É um fenômeno interessante, que alguns dos jogos de gráficos mais memoráveis para mim sejam jogos 2D, como Braid, ou que possuem um visual mais limpo, como Okami. São esses jogos que eu me lembro melhor, e não aqueles de aparência extremamente realista.
Jogos, ao se tornarem cada vez mais produtos comerciais, tem negligenciado a peça mais importante no processamento de um jogo: a mente do jogador. Não que isso seja culpa exclusivamente dos desenvolvedores, já que jogos, sendo verdadeiras explosões multimídia, com sons, imagens e movimento, por natureza tendem a suprimir a parte mais imaginativa das nossas mentes.
Quantos não leram O Senhor dos Anéis e produziram um mundo muito maior do que qualquer filme seria capaz de recriar? E isso vale para essencialmente qualquer livro adaptado para o cinema – minha Hogwarts, aquela que eu criei quando comecei a ler Harry Potter, é muito mais profunda do que aquela mostrada nos cinemas.
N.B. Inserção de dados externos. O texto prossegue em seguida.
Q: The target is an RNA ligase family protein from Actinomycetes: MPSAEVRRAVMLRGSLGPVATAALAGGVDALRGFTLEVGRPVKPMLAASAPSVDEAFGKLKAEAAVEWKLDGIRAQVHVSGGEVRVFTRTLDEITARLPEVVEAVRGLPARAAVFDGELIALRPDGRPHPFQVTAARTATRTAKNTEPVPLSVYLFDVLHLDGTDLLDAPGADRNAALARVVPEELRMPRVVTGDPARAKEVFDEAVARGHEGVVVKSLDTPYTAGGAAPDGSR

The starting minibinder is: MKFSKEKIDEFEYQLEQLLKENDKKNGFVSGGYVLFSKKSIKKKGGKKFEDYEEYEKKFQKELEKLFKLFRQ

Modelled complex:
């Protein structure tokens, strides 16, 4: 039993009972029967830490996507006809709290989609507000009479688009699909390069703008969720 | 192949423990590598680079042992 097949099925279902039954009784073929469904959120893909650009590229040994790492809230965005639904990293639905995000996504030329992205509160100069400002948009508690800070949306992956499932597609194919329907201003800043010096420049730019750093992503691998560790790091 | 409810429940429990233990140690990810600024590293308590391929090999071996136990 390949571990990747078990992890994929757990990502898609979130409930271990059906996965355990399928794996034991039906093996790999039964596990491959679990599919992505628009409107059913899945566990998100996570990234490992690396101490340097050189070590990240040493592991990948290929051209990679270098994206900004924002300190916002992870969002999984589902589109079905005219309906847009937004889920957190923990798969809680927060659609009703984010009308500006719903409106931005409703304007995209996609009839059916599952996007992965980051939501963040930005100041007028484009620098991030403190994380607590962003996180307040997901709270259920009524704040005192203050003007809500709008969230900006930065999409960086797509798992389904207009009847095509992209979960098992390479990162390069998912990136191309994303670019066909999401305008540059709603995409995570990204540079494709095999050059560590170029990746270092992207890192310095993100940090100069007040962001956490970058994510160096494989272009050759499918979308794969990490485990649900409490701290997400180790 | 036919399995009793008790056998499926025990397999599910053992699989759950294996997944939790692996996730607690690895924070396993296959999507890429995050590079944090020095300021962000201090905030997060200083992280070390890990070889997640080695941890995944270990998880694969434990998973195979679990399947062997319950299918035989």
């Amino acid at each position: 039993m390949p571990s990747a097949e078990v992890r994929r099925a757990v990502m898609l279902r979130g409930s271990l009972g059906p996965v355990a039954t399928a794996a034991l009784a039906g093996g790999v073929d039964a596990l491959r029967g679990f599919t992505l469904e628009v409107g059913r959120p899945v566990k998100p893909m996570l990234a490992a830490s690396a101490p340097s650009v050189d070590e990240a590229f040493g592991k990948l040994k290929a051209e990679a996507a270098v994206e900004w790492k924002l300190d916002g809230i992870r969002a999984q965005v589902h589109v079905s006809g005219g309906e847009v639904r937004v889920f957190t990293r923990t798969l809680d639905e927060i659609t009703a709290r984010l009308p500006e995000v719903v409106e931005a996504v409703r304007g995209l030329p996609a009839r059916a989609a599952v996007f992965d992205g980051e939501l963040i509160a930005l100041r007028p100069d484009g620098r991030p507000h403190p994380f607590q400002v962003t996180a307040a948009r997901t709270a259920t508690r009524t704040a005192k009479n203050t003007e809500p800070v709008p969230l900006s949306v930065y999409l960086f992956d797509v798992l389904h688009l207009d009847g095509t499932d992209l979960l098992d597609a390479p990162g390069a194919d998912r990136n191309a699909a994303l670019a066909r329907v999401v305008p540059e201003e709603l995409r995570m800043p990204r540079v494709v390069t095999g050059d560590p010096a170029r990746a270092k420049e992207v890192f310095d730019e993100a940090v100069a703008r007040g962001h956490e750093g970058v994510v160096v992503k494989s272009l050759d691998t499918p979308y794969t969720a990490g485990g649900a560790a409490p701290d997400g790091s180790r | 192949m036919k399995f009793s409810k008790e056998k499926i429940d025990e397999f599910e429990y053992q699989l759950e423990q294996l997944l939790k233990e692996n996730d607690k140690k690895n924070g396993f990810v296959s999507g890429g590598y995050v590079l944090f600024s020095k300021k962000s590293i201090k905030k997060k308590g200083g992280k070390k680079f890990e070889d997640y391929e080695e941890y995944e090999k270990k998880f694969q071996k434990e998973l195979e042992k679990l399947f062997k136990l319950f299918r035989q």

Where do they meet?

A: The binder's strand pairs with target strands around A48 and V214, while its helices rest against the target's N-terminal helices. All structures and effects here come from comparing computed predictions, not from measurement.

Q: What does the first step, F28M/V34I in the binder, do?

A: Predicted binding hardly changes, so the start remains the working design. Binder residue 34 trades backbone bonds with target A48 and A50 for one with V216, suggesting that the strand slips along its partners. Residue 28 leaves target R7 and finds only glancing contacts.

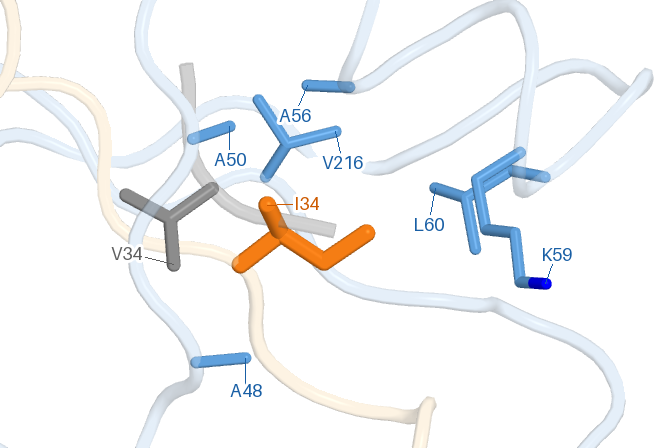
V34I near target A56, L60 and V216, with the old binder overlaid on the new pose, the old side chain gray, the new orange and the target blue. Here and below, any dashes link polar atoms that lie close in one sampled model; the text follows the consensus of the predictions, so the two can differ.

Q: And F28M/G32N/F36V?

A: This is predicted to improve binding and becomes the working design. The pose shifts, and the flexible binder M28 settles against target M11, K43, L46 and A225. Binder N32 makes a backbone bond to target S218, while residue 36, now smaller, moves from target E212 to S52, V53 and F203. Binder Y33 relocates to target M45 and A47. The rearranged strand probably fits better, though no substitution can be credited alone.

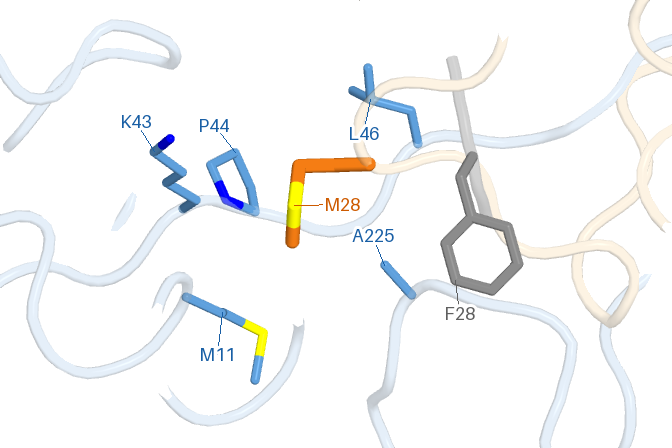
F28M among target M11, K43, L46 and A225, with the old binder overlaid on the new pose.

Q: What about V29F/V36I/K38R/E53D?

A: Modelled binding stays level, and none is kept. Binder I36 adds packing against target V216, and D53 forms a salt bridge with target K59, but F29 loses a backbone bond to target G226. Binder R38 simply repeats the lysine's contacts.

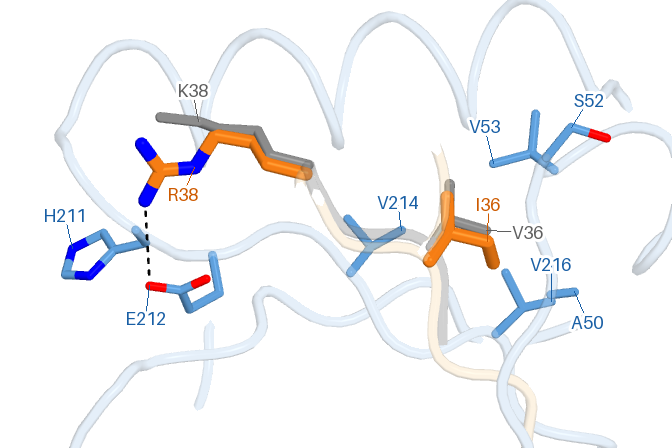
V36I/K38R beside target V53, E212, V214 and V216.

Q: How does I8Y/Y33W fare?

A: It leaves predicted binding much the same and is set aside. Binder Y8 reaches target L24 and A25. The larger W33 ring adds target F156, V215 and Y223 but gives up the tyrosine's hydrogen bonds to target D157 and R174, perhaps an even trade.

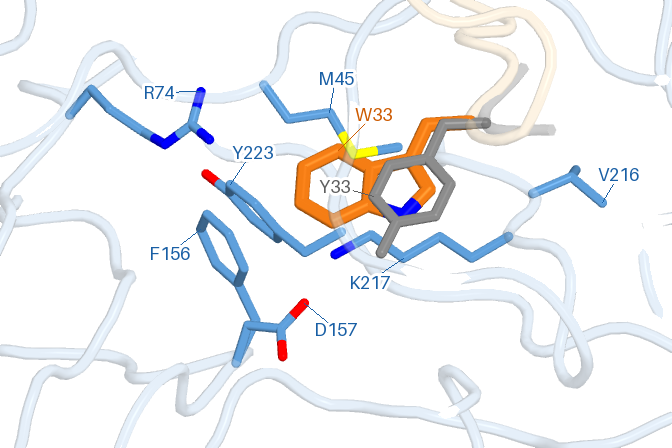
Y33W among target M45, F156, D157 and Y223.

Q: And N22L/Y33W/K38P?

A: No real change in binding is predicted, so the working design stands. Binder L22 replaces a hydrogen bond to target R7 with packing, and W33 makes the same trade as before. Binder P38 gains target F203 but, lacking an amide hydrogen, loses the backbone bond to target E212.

Os universos que eu crio quando leio são sempre mais ricos do que aqueles mostrados nos cinemas, nos jogos.
(Isso não quer dizer que filmes não possam trazer novos detalhes que nossa mente não criou por si só, como… a voz do Snape, por exemplo, e que sejam muito interessantes…)
Claro, nossa mente é com um processador infinito, capaz de gerar mundos gigantes com pequenos estímulos… uma linha em um livro é capaz de gerar uma pessoa, uma rua, uma casa… mas, se isso acontece com uma linha em um livro, porque nossa mente não trabalha tão ativamente com estímulos maiores, como os visuais do cinema ou dos jogos?
Porque nossa mente é preguiçosa.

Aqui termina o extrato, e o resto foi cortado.